In silico identification of the specific pathways in each stage of colorectal cancer and the association of their top genes with drug resistance and sensitivity.

Investigating the specific pathways and their relation with survival, mutation, sensitivity, and resistance to various drugs in different stages of colorectal cancer (CRC) could be effective in cancer treatment. In this study, identifying the specific pathways in each stage of CRC compared to other stages was considered via meta-analytic methodology. The Cancer Genome Atlas (TCGA) data with gene set enrichment analysis (GSEA) software, and CRC RNA-Seq data were used to enrich and determine specific pathways as well as to evaluate the expression level of TOP RANK genes. In addition, The Cancer Cell Line Encyclopedia (CCLE) data were used to correlate candidate genes with drug resistance. Finally, using Gene Expression Omnibus (GEO) data, drugs that could affect the expression level of these genes were identified. Three specific molecular pathways, including oxidative phosphorylation (OXPHOS), regulation of transporter activity (RTA), and negative regulation of transmembrane receptor protein serine threonine kinase (NRSTK) have been identified as hub pathways for stages II, III, and IV, respectively (P < 0.01).

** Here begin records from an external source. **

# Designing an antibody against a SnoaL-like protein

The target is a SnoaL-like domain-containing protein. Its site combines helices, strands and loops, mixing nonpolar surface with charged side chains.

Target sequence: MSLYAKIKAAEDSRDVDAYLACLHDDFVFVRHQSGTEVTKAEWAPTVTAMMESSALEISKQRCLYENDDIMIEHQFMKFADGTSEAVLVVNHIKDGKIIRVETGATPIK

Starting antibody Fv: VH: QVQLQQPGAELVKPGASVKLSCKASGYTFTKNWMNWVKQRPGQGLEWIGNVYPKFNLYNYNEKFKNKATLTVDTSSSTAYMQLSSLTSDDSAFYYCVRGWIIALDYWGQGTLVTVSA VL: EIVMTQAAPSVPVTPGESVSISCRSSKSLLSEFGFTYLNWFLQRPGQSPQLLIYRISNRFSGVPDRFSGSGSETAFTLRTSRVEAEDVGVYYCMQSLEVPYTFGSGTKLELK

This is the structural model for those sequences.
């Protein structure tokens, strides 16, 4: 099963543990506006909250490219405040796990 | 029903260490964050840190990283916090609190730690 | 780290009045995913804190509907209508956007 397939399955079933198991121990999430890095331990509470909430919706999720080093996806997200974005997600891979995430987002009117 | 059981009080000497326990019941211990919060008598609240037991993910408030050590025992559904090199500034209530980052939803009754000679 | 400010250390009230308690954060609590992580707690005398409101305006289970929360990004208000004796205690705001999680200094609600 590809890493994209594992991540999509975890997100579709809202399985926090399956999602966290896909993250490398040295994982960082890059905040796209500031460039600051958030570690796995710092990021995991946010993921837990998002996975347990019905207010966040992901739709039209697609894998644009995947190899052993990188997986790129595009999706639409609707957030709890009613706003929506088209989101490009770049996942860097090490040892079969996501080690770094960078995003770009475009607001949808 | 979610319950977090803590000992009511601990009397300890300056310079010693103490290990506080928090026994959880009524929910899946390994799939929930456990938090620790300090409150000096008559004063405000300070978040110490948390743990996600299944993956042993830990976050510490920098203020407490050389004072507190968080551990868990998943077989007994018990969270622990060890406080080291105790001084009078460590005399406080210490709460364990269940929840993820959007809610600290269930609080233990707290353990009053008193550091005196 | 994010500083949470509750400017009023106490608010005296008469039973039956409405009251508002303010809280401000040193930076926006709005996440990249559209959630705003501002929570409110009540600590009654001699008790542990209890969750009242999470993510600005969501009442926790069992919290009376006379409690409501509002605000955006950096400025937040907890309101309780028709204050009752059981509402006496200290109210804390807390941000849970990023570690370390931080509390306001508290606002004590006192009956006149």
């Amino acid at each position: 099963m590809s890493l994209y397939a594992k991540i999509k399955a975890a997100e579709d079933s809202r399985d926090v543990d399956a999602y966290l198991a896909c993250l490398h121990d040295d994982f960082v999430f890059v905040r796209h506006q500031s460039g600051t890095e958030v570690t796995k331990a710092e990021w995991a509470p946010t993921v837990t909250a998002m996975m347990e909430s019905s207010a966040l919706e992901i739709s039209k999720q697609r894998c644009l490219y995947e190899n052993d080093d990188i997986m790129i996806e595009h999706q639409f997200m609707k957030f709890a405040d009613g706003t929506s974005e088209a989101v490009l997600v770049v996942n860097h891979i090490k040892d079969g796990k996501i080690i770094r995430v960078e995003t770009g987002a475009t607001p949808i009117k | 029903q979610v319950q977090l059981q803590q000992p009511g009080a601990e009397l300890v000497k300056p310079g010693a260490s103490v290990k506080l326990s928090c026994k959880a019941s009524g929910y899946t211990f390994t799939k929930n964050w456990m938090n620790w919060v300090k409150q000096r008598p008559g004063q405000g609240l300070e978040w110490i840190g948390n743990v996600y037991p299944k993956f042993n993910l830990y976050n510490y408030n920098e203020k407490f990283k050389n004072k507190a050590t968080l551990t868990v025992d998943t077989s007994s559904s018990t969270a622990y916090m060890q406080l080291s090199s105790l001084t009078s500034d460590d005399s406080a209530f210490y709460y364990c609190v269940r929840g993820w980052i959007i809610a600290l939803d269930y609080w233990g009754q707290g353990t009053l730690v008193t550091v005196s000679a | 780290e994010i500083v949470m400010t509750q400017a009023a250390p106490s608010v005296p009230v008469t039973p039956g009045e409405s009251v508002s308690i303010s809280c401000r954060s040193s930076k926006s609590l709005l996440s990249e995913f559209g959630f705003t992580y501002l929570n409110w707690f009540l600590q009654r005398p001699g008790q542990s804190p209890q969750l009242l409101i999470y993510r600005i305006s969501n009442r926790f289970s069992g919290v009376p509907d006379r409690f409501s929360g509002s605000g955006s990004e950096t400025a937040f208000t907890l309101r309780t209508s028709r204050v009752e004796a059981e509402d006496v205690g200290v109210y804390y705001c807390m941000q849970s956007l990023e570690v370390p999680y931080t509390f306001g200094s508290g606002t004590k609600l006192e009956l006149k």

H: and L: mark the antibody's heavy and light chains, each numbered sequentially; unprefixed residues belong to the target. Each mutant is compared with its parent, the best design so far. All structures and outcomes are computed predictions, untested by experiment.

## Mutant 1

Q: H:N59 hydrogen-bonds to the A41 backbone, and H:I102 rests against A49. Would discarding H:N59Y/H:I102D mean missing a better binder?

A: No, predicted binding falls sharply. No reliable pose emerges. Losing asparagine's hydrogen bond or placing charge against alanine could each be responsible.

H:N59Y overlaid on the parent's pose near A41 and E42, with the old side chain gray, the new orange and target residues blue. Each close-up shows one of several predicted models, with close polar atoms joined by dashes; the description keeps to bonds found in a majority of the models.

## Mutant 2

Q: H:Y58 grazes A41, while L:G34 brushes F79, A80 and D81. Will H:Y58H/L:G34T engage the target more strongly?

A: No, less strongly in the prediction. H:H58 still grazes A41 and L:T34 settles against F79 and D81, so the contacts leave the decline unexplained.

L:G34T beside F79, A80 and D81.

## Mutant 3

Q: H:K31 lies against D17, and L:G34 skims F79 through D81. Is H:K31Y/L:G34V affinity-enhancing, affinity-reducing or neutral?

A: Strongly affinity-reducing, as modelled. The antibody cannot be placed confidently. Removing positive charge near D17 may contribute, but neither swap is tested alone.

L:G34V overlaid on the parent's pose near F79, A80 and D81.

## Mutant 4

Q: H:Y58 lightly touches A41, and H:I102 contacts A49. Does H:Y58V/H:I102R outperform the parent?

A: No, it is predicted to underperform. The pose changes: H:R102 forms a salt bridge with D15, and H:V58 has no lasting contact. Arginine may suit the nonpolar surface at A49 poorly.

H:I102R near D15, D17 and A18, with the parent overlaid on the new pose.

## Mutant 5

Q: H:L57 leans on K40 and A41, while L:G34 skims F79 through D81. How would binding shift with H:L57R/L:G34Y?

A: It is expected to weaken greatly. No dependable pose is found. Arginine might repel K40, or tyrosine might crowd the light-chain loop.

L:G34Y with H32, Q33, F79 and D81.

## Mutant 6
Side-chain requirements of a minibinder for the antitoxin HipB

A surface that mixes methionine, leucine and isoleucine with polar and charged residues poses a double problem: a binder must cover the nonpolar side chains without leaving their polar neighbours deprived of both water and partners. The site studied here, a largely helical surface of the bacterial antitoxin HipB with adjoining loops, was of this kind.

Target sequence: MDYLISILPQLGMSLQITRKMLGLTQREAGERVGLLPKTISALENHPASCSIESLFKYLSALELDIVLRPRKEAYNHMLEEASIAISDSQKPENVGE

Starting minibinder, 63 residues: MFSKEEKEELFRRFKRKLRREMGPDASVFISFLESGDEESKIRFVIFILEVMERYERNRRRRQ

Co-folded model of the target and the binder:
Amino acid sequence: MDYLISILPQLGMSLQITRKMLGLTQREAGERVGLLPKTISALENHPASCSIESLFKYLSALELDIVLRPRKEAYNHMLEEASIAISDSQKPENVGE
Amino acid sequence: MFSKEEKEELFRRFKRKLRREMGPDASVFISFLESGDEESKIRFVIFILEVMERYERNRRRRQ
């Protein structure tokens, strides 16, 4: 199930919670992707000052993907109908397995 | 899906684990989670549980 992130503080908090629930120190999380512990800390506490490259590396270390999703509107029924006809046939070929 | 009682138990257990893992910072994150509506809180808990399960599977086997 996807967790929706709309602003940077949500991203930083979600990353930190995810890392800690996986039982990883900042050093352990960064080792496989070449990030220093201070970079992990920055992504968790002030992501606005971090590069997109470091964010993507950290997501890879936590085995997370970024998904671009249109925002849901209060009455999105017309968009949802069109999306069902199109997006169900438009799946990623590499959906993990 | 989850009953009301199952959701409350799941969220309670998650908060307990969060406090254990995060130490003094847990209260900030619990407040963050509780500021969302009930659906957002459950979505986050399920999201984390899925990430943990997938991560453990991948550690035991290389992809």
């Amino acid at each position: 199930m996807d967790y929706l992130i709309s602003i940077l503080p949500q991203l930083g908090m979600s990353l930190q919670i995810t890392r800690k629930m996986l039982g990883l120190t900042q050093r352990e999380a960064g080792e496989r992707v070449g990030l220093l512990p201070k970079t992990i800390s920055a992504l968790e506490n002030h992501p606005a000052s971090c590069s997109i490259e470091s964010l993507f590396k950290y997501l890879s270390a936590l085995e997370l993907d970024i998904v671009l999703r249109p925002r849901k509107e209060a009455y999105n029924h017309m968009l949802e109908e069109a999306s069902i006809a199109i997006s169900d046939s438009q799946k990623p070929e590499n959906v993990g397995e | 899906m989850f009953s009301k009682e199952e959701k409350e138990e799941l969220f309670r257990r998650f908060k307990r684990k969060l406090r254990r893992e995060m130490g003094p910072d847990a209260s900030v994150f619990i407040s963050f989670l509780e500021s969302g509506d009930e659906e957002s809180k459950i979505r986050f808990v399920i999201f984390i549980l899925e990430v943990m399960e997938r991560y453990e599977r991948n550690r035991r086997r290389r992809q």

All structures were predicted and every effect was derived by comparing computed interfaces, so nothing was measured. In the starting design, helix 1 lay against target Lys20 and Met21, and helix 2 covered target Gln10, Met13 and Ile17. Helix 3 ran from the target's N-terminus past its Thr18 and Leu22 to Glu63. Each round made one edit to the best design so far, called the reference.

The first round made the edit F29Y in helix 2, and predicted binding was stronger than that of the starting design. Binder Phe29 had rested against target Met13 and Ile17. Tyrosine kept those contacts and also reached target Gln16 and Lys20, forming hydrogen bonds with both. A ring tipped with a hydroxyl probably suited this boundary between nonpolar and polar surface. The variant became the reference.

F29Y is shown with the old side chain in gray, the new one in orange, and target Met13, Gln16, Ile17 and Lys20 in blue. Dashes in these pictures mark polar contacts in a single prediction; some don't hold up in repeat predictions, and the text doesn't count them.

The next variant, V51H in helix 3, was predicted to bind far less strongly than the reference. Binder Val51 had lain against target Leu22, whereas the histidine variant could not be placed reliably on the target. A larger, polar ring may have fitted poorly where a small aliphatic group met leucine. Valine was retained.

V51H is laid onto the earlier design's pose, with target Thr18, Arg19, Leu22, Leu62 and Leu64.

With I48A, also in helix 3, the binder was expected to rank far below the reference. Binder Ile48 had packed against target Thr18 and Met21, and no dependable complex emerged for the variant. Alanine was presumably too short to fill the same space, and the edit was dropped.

The expression level of TOP RANK genes in each stage increased on average twice compared to other stages (P < 0.01), and CCNB1, DKK1, NOG genes were associated with survival in stages II and IV, respectively (P < 0.01). The expression of some selected genes had a correlation with drug resistance and sensitivity (P < 0.05). GEO data revealed that gamma-tocotrienol (g-T3), NSC319726, and Casiopeina Cas-II-gly may reduce the expression of, NDUFAF1, CCNB1, DKK1 genes, respectively (P < 0.01). Specific pathways and TOP RANK genes could lead to cancer progression and malignancy, resistance to chemotherapy drugs, poor survival in patients, and metastasis. Therefore, identification and targeting these pathways at each stage could be crucial in inhibiting progression at different stages of CRC.